King Crimson: The Court of the Crimson King
[purchase The Condenced 21st Century Guide to King Crimson 1969-2003]
I think that it was in the Bill James Historical Baseball Abstract that I read, years ago, something like the only definition of who belongs in the (baseball) Hall of Fame is who gets elected. In other words, even in a statistically driven sport such as baseball (which has become even more so due to the work of James and fellow sabermetricians), there’s no formula to decide who belongs. James, and others, have created various predictive formulas, but they are not an attempt to determine who deserves to be in the Hall, but rather to predict whether the player’s statistics are the type that would convince the voters to vote them in.
This type of determination is even harder to do with the Rock Hall, because there are no stats, really, other than maybe sales, or streams, or concert attendance-but I think most people (at least most people who read this type of blog) are unwilling to equate popularity with quality. Although it is nice when it happens. For the Rock Hall, it sort of just comes to down to gut feelings, considering some objective, but mostly subjective factors—plus a fan vote. Of course to be fair, it is hard to take the Rock Hall all that seriously when it inducted Bon Jovi a few years ago.
My pitch today is for King Crimson, which based on the number of times I’ve written about them, their music or their members (see here, here, here, here, here, here, here, here, here, here, here, here, here, and most recently, here), you might assume are my favorite band. They aren’t (don’t ask me what is, though). But when you look at the quality and variety of their work, the length of their career, even with all of the interruptions, and most notably, the influence of the band on so many genres of music, it is hard to justify their exclusion.
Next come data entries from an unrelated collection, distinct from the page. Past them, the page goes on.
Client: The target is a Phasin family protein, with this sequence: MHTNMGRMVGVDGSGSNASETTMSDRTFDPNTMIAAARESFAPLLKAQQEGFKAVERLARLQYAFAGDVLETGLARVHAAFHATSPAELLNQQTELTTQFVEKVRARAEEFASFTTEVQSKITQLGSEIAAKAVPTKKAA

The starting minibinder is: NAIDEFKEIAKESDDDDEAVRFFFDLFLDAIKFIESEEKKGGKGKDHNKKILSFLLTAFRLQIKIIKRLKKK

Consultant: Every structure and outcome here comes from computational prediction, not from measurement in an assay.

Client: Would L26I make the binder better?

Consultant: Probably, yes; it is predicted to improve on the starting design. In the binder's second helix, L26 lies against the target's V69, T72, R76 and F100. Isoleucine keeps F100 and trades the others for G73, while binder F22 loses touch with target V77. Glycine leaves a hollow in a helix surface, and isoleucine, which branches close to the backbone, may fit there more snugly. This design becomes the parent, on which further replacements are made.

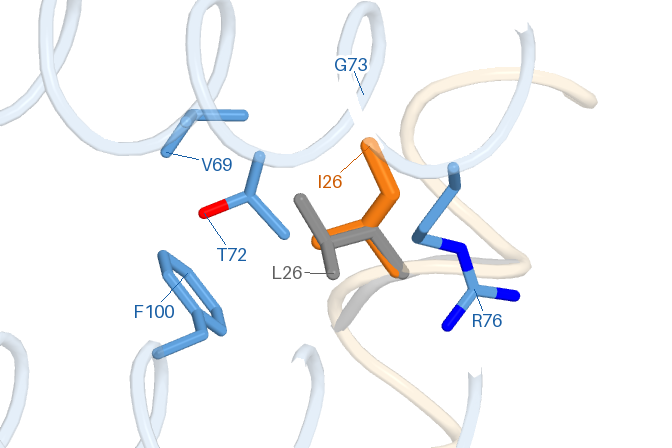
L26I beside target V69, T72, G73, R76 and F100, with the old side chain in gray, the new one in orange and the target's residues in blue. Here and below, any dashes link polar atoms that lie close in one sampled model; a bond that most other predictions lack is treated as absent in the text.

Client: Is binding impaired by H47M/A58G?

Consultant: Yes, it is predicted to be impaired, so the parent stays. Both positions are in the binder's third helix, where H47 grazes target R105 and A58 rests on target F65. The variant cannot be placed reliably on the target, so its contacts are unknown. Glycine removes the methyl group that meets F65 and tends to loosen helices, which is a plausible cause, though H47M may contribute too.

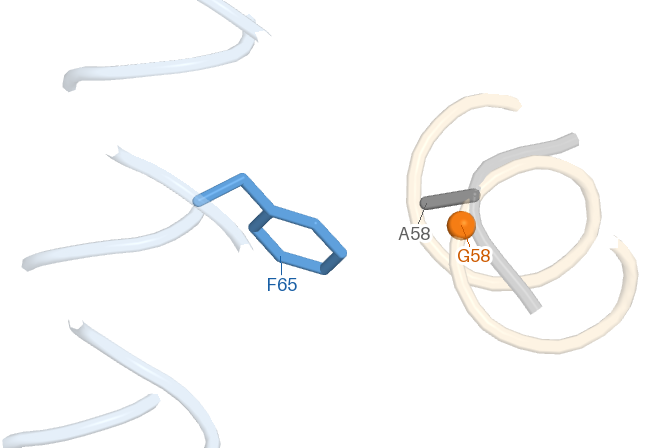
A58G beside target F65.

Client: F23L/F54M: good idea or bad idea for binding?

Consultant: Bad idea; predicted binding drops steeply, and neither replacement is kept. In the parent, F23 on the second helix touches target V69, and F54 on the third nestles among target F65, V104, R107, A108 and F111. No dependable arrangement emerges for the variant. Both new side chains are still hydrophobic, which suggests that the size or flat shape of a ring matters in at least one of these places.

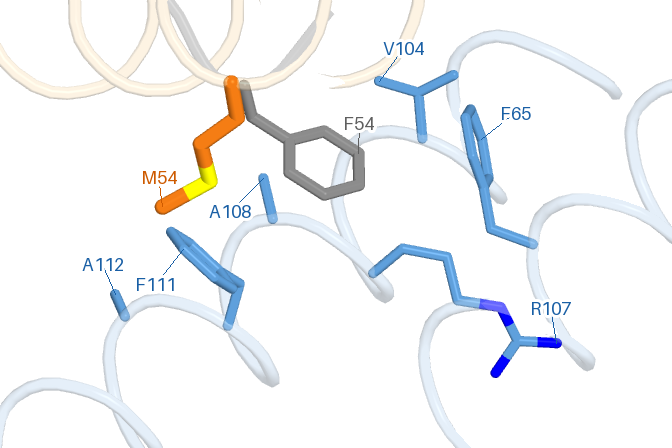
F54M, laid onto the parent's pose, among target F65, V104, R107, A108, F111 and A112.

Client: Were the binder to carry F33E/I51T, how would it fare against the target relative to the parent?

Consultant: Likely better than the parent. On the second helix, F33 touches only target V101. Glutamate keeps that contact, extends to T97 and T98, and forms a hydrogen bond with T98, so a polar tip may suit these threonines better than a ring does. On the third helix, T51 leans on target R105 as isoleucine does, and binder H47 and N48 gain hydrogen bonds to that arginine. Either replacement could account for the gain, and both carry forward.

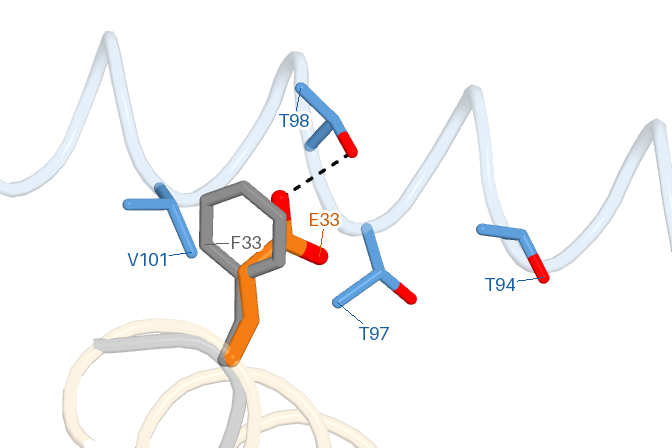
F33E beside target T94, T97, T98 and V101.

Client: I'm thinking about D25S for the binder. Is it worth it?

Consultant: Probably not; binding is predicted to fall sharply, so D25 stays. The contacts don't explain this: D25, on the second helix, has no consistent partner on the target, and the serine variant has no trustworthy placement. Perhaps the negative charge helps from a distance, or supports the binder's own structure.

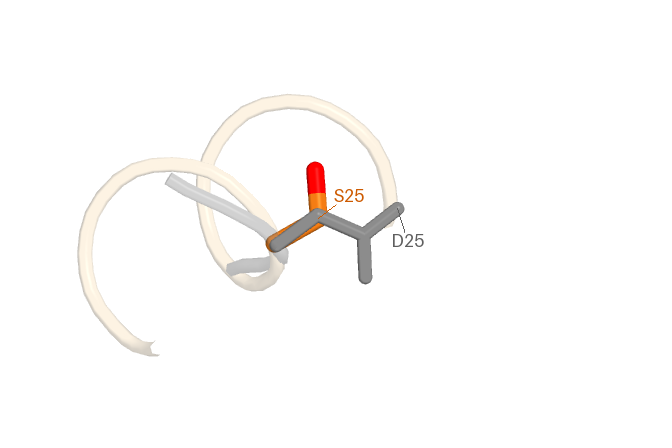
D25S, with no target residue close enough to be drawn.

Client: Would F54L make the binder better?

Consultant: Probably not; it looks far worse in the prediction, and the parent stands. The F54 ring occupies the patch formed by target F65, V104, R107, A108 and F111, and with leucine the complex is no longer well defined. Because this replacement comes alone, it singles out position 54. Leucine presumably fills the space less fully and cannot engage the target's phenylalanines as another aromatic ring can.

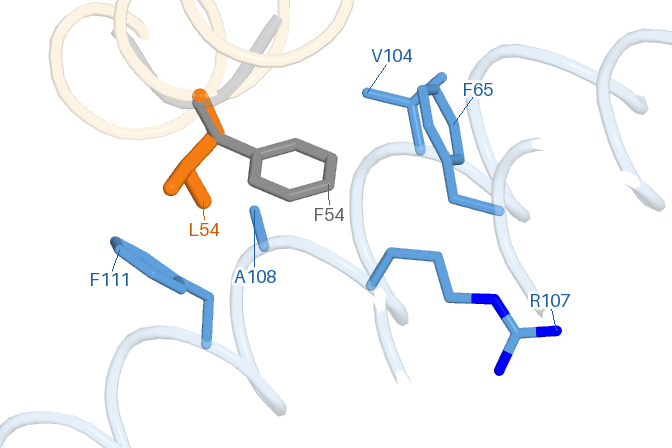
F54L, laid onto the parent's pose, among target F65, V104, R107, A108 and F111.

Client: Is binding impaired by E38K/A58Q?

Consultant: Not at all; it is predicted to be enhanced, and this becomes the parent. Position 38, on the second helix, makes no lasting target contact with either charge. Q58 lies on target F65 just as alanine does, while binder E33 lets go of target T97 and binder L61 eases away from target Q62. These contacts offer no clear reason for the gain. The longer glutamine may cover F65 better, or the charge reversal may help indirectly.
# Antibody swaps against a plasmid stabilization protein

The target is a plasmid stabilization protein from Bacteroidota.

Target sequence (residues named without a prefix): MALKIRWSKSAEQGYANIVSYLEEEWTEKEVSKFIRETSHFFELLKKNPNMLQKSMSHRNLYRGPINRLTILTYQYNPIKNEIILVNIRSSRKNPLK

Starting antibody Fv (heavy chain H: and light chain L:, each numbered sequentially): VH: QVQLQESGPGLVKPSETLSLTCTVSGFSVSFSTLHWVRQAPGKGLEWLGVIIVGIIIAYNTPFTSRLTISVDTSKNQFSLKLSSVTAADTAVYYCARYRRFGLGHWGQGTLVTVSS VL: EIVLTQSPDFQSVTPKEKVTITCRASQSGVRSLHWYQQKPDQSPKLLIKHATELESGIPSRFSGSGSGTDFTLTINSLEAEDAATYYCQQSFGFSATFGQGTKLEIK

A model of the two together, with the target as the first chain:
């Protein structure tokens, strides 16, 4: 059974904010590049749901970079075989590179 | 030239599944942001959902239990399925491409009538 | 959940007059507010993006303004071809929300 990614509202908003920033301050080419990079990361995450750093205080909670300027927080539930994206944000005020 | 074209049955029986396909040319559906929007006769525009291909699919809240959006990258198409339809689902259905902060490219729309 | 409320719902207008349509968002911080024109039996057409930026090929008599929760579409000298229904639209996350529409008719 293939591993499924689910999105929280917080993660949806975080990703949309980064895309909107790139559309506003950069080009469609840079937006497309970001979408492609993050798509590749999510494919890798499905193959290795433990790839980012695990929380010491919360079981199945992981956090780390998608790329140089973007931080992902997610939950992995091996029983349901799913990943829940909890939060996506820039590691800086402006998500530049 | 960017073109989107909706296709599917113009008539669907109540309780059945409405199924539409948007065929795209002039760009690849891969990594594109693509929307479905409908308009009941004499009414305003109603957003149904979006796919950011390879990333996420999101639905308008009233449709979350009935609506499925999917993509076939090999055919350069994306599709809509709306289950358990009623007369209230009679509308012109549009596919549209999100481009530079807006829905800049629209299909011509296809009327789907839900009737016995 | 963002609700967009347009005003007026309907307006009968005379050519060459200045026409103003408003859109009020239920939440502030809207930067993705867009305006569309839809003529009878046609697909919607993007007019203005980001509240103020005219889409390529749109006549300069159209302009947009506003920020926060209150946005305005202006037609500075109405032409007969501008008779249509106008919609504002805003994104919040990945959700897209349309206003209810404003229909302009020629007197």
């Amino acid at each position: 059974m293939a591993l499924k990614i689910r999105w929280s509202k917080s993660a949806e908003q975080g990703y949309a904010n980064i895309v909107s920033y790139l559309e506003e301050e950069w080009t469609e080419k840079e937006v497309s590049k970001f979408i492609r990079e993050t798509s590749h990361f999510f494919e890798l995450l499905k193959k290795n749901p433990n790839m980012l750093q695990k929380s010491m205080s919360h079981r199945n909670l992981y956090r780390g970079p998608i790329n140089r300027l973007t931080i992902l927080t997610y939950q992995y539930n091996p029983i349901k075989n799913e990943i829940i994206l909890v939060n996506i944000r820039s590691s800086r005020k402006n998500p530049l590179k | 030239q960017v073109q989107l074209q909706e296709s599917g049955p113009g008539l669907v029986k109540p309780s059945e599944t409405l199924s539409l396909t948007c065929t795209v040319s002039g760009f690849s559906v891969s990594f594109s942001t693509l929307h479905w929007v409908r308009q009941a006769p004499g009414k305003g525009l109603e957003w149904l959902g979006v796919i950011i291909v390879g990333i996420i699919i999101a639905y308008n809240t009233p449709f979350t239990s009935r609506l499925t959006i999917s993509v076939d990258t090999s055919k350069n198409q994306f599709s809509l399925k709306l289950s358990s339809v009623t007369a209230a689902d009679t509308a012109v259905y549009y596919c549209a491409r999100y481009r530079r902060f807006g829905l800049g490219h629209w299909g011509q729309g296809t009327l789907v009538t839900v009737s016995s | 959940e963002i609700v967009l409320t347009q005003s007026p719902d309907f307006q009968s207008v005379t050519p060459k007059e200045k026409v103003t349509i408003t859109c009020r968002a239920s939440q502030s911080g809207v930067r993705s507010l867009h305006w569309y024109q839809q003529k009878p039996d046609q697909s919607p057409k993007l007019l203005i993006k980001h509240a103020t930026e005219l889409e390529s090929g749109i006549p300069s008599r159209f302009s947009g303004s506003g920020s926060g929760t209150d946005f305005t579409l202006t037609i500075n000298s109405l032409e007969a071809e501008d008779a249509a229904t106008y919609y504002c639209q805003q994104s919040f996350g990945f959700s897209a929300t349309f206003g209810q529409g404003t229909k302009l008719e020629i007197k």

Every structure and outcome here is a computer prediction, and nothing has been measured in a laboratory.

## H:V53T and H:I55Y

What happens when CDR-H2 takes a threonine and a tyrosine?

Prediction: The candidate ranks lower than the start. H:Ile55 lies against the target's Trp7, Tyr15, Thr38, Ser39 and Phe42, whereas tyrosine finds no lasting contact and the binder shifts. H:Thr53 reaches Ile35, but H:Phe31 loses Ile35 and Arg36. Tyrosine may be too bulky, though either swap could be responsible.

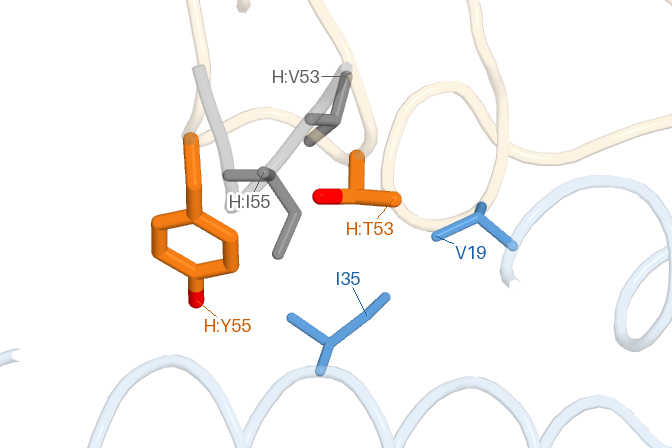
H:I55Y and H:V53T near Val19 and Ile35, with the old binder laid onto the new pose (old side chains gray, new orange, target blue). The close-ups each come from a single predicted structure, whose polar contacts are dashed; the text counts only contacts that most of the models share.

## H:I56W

There is one full member of King Crimson who is a Rock Hall inductee (and another performer who sang one song for Crimson who is in the Hall……the answer will be at the end of this piece).
It is hard to argue that King Crimson did not influence, among other genres, progressive rock, hard rock, various forms of metal, jazz/rock fusion, punk, new wave, grunge, math rock, jam bands, noise rock, and even hip-hop. There’s a nice summary of some of this in Wikipedia, or just Google “King Crimson influence” and fall down the rabbit hole.
Also, arguably, Robert Fripp belongs in the Hall individually for his solo guitar work/"Frippertronics" and collaborations with Brian Eno, David Bowie, Peter Gabriel and others.
That’s it. Show me a band or artist that is more influential than King Crimson that hasn’t already been inducted.
The answer to the question is that drummer Bill Bruford was inducted into the Rock Hall as a member of Yes, as was Jon Anderson, who sang “Prince Rupert Awakes” on Crimson’s third album, Lizard.